May I please have every record restated word for word, with the images left out?

Source records>
- - - - -
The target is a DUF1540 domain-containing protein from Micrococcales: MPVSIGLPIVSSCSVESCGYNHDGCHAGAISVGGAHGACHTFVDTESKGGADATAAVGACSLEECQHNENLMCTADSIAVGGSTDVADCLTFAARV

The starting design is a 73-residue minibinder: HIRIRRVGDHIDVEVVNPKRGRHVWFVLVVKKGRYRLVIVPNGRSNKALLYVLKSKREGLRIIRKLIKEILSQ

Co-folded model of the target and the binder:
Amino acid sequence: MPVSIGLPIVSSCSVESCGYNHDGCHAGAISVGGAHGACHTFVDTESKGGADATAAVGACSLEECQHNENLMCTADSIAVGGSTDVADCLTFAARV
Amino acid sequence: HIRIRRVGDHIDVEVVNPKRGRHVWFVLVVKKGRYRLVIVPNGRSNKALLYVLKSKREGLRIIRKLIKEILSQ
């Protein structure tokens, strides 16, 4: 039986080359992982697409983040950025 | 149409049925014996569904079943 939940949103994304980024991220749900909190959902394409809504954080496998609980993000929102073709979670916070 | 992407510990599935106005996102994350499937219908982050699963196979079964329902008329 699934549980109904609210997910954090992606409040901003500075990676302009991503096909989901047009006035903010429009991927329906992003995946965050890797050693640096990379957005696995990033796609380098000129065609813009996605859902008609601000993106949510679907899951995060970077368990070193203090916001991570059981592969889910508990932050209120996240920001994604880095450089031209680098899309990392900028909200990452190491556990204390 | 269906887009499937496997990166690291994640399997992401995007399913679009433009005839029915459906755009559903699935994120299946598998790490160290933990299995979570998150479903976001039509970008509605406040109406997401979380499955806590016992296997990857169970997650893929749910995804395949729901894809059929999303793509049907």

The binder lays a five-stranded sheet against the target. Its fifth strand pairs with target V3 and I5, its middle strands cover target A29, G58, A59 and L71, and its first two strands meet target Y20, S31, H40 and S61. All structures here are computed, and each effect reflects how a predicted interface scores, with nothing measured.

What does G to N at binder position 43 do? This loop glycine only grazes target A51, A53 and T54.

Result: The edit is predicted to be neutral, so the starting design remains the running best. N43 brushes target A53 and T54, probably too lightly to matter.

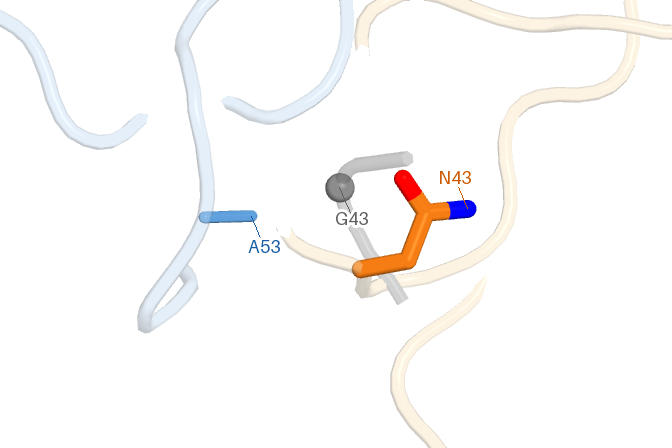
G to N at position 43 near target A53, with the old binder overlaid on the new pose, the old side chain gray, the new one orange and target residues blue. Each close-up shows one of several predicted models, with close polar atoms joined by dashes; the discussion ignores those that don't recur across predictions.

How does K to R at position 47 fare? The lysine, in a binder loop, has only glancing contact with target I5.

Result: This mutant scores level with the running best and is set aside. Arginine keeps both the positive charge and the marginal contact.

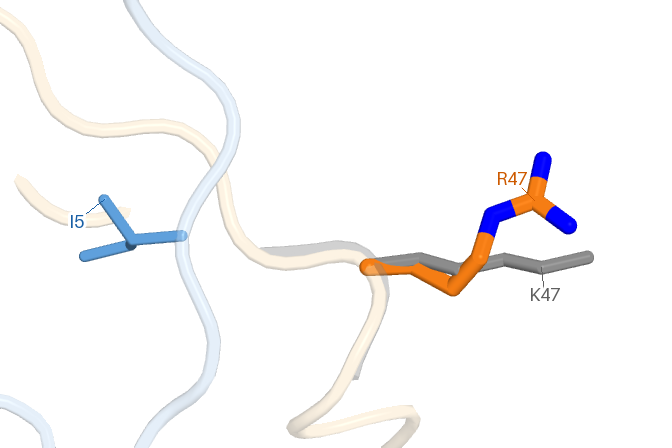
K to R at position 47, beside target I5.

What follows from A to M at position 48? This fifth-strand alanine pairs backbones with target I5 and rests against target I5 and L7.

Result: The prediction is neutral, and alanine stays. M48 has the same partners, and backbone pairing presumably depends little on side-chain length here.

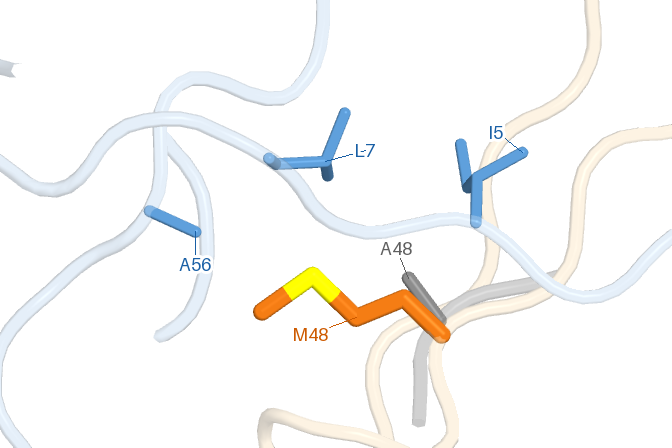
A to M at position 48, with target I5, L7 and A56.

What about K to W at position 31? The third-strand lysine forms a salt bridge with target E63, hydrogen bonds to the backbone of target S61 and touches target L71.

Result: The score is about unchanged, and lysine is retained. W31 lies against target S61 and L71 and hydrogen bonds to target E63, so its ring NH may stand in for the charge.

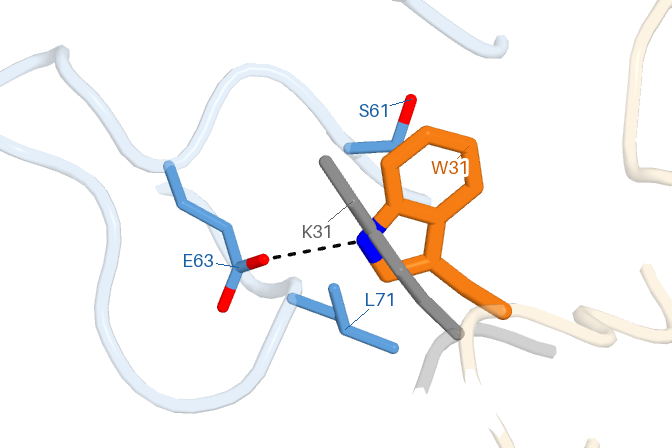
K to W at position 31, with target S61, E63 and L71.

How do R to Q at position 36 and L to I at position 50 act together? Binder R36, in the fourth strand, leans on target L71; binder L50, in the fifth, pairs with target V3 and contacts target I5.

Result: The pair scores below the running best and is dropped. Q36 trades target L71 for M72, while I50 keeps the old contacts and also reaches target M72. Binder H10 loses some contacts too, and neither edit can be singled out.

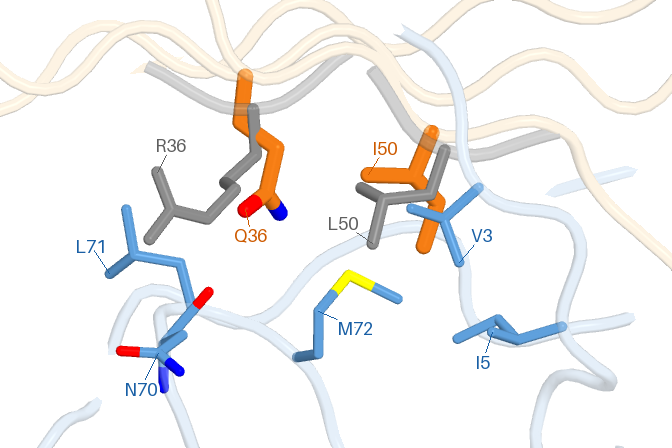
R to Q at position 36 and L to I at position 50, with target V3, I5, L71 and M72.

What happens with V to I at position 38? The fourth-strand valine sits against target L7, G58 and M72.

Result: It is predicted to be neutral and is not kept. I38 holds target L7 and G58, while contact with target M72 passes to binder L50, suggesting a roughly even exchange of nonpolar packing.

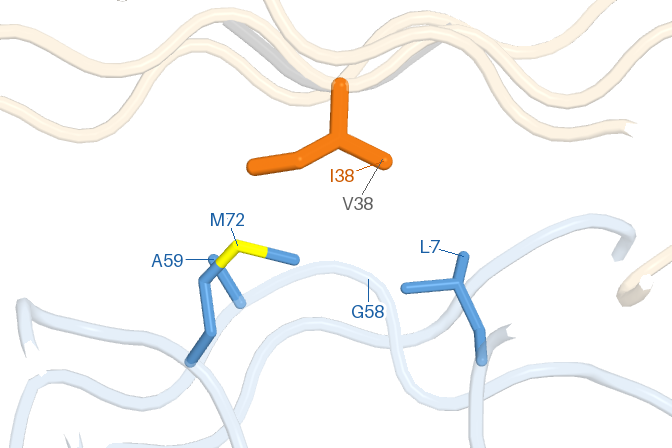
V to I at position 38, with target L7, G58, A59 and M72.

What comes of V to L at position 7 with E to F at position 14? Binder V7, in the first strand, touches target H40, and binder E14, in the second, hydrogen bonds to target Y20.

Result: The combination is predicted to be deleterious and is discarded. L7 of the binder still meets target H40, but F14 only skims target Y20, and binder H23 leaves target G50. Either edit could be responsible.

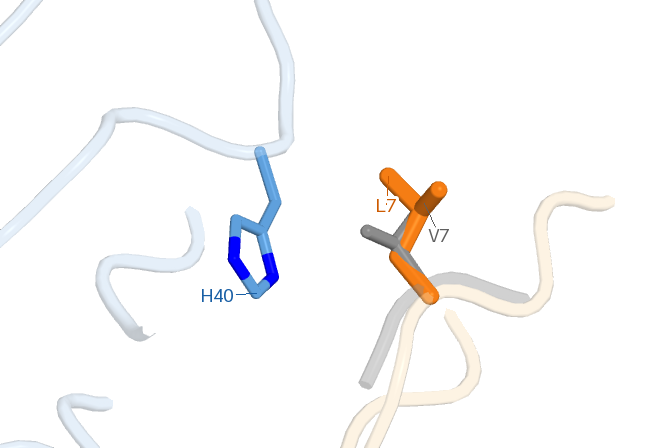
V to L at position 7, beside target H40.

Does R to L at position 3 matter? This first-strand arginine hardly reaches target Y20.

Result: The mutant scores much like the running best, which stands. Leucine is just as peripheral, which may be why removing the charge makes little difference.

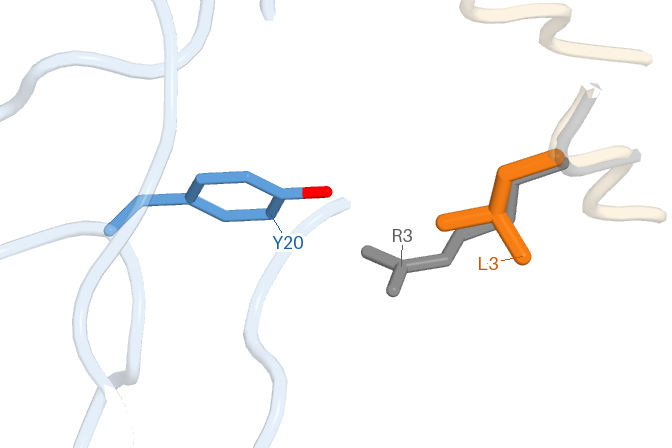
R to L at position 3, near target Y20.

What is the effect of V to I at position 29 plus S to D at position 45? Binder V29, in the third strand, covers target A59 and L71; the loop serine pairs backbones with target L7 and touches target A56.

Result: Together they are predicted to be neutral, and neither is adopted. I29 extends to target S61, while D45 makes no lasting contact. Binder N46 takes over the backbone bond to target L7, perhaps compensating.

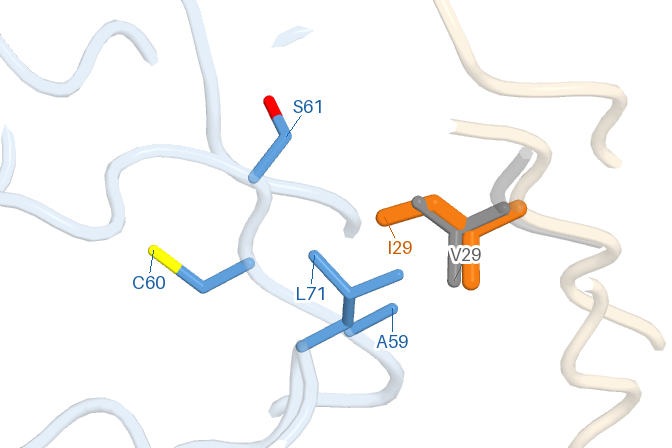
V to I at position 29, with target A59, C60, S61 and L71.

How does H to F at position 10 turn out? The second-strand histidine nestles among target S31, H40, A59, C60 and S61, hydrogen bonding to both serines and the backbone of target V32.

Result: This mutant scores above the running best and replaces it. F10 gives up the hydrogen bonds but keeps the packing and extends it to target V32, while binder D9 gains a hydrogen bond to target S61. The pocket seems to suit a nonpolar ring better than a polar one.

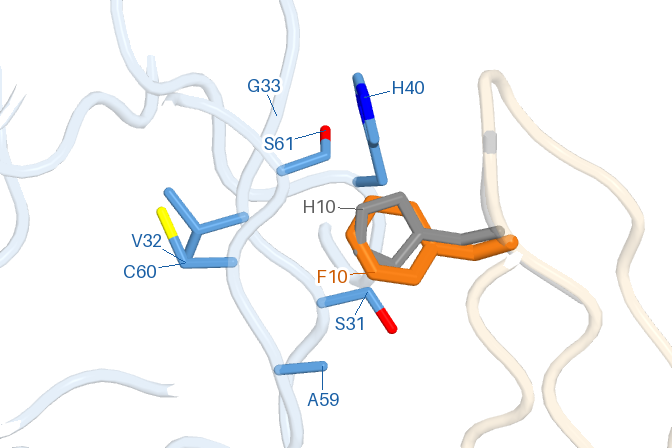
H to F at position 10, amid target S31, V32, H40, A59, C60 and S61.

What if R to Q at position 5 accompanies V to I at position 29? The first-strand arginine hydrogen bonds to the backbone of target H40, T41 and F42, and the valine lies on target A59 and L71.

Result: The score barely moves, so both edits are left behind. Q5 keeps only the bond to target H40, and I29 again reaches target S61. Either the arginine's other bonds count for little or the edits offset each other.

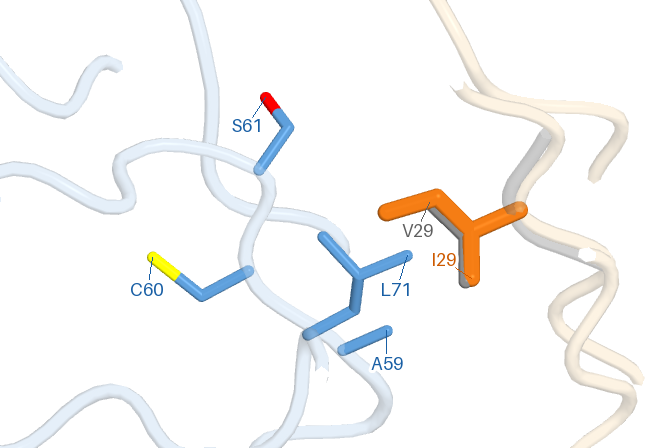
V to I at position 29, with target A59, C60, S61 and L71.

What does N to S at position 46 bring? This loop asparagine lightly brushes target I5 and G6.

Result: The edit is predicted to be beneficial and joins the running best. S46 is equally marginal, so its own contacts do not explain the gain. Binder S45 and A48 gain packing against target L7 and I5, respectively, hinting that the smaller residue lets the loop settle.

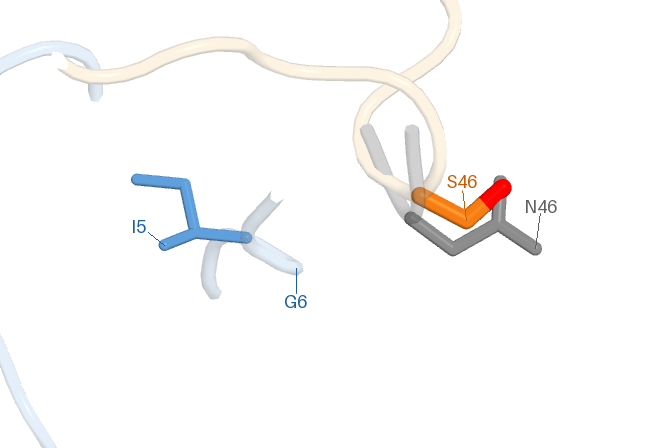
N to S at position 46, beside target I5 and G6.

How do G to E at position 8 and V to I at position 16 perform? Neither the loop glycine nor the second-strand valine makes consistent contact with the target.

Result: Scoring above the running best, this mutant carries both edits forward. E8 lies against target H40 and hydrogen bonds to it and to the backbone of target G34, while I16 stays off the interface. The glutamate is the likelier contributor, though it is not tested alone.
- - - - -
Task response>
The target is a DUF1540 domain-containing protein from Micrococcales: MPVSIGLPIVSSCSVESCGYNHDGCHAGAISVGGAHGACHTFVDTESKGGADATAAVGACSLEECQHNENLMCTADSIAVGGSTDVADCLTFAARV

The starting design is a 73-residue minibinder: HIRIRRVGDHIDVEVVNPKRGRHVWFVLVVKKGRYRLVIVPNGRSNKALLYVLKSKREGLRIIRKLIKEILSQ

Co-folded model of the target and the binder:
Amino acid sequence: MPVSIGLPIVSSCSVESCGYNHDGCHAGAISVGGAHGACHTFVDTESKGGADATAAVGACSLEECQHNENLMCTADSIAVGGSTDVADCLTFAARV
Amino acid sequence: HIRIRRVGDHIDVEVVNPKRGRHVWFVLVVKKGRYRLVIVPNGRSNKALLYVLKSKREGLRIIRKLIKEILSQ
């Protein structure tokens, strides 16, 4: 039986080359992982697409983040950025 | 149409049925014996569904079943 939940949103994304980024991220749900909190959902394409809504954080496998609980993000929102073709979670916070 | 992407510990599935106005996102994350499937219908982050699963196979079964329902008329 699934549980109904609210997910954090992606409040901003500075990676302009991503096909989901047009006035903010429009991927329906992003995946965050890797050693640096990379957005696995990033796609380098000129065609813009996605859902008609601000993106949510679907899951995060970077368990070193203090916001991570059981592969889910508990932050209120996240920001994604880095450089031209680098899309990392900028909200990452190491556990204390 | 269906887009499937496997990166690291994640399997992401995007399913679009433009005839029915459906755009559903699935994120299946598998790490160290933990299995979570998150479903976001039509970008509605406040109406997401979380499955806590016992296997990857169970997650893929749910995804395949729901894809059929999303793509049907």

The binder lays a five-stranded sheet against the target. Its fifth strand pairs with target V3 and I5, its middle strands cover target A29, G58, A59 and L71, and its first two strands meet target Y20, S31, H40 and S61. All structures here are computed, and each effect reflects how a predicted interface scores, with nothing measured.

What does G to N at binder position 43 do? This loop glycine only grazes target A51, A53 and T54.

Result: The edit is predicted to be neutral, so the starting design remains the running best. N43 brushes target A53 and T54, probably too lightly to matter.

G to N at position 43 near target A53, with the old binder overlaid on the new pose, the old side chain gray, the new one orange and target residues blue. Each close-up shows one of several predicted models, with close polar atoms joined by dashes; the discussion ignores those that don't recur across predictions.

How does K to R at position 47 fare? The lysine, in a binder loop, has only glancing contact with target I5.

Result: This mutant scores level with the running best and is set aside. Arginine keeps both the positive charge and the marginal contact.

K to R at position 47, beside target I5.

What follows from A to M at position 48? This fifth-strand alanine pairs backbones with target I5 and rests against target I5 and L7.

Result: The prediction is neutral, and alanine stays. M48 has the same partners, and backbone pairing presumably depends little on side-chain length here.

A to M at position 48, with target I5, L7 and A56.

What about K to W at position 31? The third-strand lysine forms a salt bridge with target E63, hydrogen bonds to the backbone of target S61 and touches target L71.

Result: The score is about unchanged, and lysine is retained. W31 lies against target S61 and L71 and hydrogen bonds to target E63, so its ring NH may stand in for the charge.

K to W at position 31, with target S61, E63 and L71.

How do R to Q at position 36 and L to I at position 50 act together? Binder R36, in the fourth strand, leans on target L71; binder L50, in the fifth, pairs with target V3 and contacts target I5.

Result: The pair scores below the running best and is dropped. Q36 trades target L71 for M72, while I50 keeps the old contacts and also reaches target M72. Binder H10 loses some contacts too, and neither edit can be singled out.

R to Q at position 36 and L to I at position 50, with target V3, I5, L71 and M72.

What happens with V to I at position 38? The fourth-strand valine sits against target L7, G58 and M72.

Result: It is predicted to be neutral and is not kept. I38 holds target L7 and G58, while contact with target M72 passes to binder L50, suggesting a roughly even exchange of nonpolar packing.

V to I at position 38, with target L7, G58, A59 and M72.

What comes of V to L at position 7 with E to F at position 14? Binder V7, in the first strand, touches target H40, and binder E14, in the second, hydrogen bonds to target Y20.

Result: The combination is predicted to be deleterious and is discarded. L7 of the binder still meets target H40, but F14 only skims target Y20, and binder H23 leaves target G50. Either edit could be responsible.

V to L at position 7, beside target H40.

Does R to L at position 3 matter? This first-strand arginine hardly reaches target Y20.

Result: The mutant scores much like the running best, which stands. Leucine is just as peripheral, which may be why removing the charge makes little difference.

R to L at position 3, near target Y20.

What is the effect of V to I at position 29 plus S to D at position 45? Binder V29, in the third strand, covers target A59 and L71; the loop serine pairs backbones with target L7 and touches target A56.

Result: Together they are predicted to be neutral, and neither is adopted. I29 extends to target S61, while D45 makes no lasting contact. Binder N46 takes over the backbone bond to target L7, perhaps compensating.

V to I at position 29, with target A59, C60, S61 and L71.

How does H to F at position 10 turn out? The second-strand histidine nestles among target S31, H40, A59, C60 and S61, hydrogen bonding to both serines and the backbone of target V32.

Result: This mutant scores above the running best and replaces it. F10 gives up the hydrogen bonds but keeps the packing and extends it to target V32, while binder D9 gains a hydrogen bond to target S61. The pocket seems to suit a nonpolar ring better than a polar one.

H to F at position 10, amid target S31, V32, H40, A59, C60 and S61.

What if R to Q at position 5 accompanies V to I at position 29? The first-strand arginine hydrogen bonds to the backbone of target H40, T41 and F42, and the valine lies on target A59 and L71.

Result: The score barely moves, so both edits are left behind. Q5 keeps only the bond to target H40, and I29 again reaches target S61. Either the arginine's other bonds count for little or the edits offset each other.

V to I at position 29, with target A59, C60, S61 and L71.

What does N to S at position 46 bring? This loop asparagine lightly brushes target I5 and G6.

Result: The edit is predicted to be beneficial and joins the running best. S46 is equally marginal, so its own contacts do not explain the gain. Binder S45 and A48 gain packing against target L7 and I5, respectively, hinting that the smaller residue lets the loop settle.

N to S at position 46, beside target I5 and G6.

How do G to E at position 8 and V to I at position 16 perform? Neither the loop glycine nor the second-strand valine makes consistent contact with the target.

Result: Scoring above the running best, this mutant carries both edits forward. E8 lies against target H40 and hydrogen bonds to it and to the backbone of target G34, while I16 stays off the interface. The glutamate is the likelier contributor, though it is not tested alone.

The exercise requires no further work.